High-end IBM computer model from 1970s

The IBM System/360 Model 195 is a discontinued IBM computer introduced on August 20, 1969. The Model 195 was a reimplementation of the IBM System/360 Model 91 design using monolithic integrated circuits. It offers "an internal processing speed about twice as fast as the Model 85, the next most powerful System/360". The Model 195 was discontinued on February 9, 1977, the same date as the System/370 Model 195.

About 20 Model 195 systems were produced.

==Technical specifications==
The basic CPU cycle time is 54 nanoseconds (ns). The system has a high degree of parallelism and can process up to seven operations at a time.
The system can be configured with 1, 2, or 4 MB of magnetic core memory (models 195J, 195K, and 195L) with a cycle time of 756 ns. A 32 KB cache, called a buffer memory in the IBM announcement, is standard. Memory blocks are brought into cache in units of 64 bytes.

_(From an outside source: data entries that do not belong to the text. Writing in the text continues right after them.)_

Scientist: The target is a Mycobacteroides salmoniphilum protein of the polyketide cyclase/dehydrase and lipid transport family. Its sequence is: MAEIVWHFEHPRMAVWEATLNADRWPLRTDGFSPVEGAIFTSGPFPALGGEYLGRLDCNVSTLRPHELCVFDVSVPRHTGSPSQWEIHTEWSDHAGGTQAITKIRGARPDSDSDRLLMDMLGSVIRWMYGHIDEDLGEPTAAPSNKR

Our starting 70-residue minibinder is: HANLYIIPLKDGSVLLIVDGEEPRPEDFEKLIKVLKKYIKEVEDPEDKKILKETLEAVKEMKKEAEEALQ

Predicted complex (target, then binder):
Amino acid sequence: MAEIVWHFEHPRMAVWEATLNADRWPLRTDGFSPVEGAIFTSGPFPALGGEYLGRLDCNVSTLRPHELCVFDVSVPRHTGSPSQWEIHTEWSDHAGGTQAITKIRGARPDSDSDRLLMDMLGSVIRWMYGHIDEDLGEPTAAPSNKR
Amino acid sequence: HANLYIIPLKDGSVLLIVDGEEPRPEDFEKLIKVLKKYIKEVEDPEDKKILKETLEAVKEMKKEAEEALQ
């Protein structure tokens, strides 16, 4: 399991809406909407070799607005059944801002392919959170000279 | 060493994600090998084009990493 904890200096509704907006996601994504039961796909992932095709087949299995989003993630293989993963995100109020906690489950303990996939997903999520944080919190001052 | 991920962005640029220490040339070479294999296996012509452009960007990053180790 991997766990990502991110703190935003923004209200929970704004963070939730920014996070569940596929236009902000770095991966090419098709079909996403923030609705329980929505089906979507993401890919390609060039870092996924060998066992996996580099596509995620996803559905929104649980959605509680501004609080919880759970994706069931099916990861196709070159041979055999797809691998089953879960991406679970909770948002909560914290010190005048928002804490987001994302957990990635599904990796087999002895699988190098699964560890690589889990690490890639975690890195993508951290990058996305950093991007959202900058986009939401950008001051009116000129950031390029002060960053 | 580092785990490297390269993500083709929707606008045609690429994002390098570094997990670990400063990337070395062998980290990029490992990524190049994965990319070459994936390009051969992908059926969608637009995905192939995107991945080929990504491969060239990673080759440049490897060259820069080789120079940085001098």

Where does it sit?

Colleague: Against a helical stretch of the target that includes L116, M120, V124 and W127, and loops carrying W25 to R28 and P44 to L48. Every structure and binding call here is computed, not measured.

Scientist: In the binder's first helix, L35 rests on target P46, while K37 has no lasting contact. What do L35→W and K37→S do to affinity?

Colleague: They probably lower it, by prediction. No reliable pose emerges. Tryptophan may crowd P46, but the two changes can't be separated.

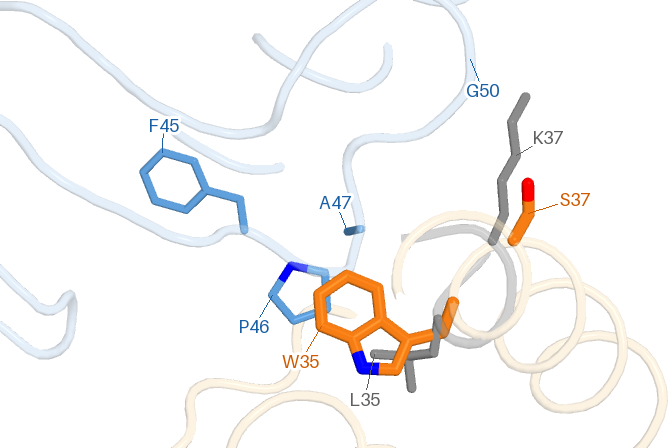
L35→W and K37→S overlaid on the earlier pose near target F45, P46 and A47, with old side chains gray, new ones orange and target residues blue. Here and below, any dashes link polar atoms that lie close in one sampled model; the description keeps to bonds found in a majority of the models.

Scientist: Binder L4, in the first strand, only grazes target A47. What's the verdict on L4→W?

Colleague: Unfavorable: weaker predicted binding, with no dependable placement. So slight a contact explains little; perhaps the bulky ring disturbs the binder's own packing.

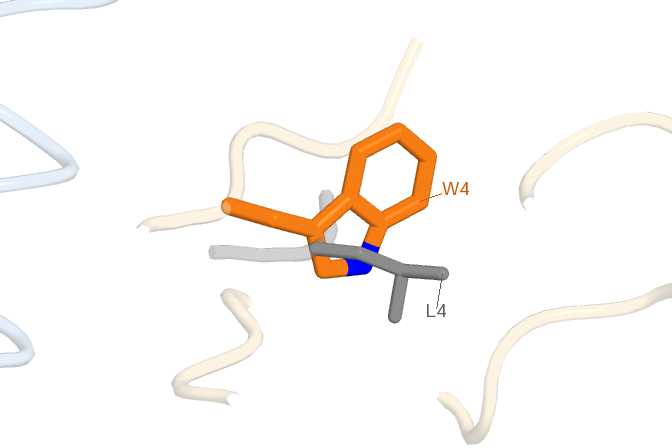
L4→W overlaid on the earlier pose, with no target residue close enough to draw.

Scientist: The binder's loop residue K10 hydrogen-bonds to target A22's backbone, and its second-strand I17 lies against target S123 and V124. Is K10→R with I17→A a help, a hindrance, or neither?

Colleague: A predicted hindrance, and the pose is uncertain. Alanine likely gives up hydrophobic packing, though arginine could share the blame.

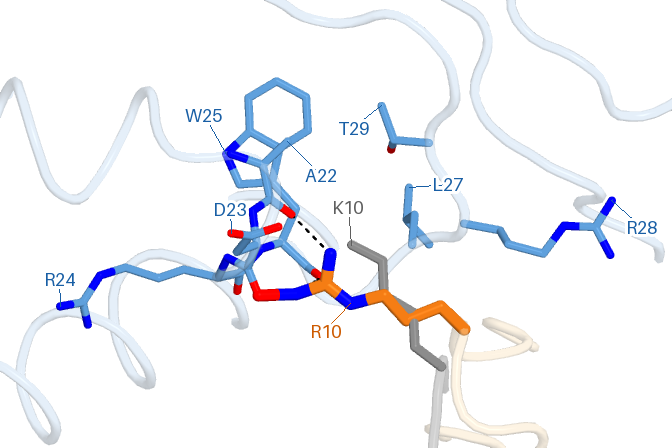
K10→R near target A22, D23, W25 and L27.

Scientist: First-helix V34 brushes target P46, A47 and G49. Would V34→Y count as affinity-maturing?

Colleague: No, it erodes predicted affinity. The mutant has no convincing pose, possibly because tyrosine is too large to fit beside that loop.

The normal operating system for the Model 195 is OS/360 Multiprogramming with a Variable Number of Tasks (MVT).

==Components==
The 360/195 has the following components:

- 2160 Model l System Console
- 2180 CPU Power Unit (Note: Model depends on configuration.)
- 2185 Power Distribution Unit
- 2186 Coolant Distribution Unit
- 2195 Processing Unit (which includes the Processor Storage)
- 2860 Selector Channel (Note: Optional, but there must be at least one channel.)
- 2870 Multiplexer Channel
- 2880 Block Multiplexer Channel

==Legacy==
The Model 195 was later updated as the IBM System/370 Model 195 with the new System/370 instructions and the 370 time-of-day clock and control registers, but without the virtual memory hardware.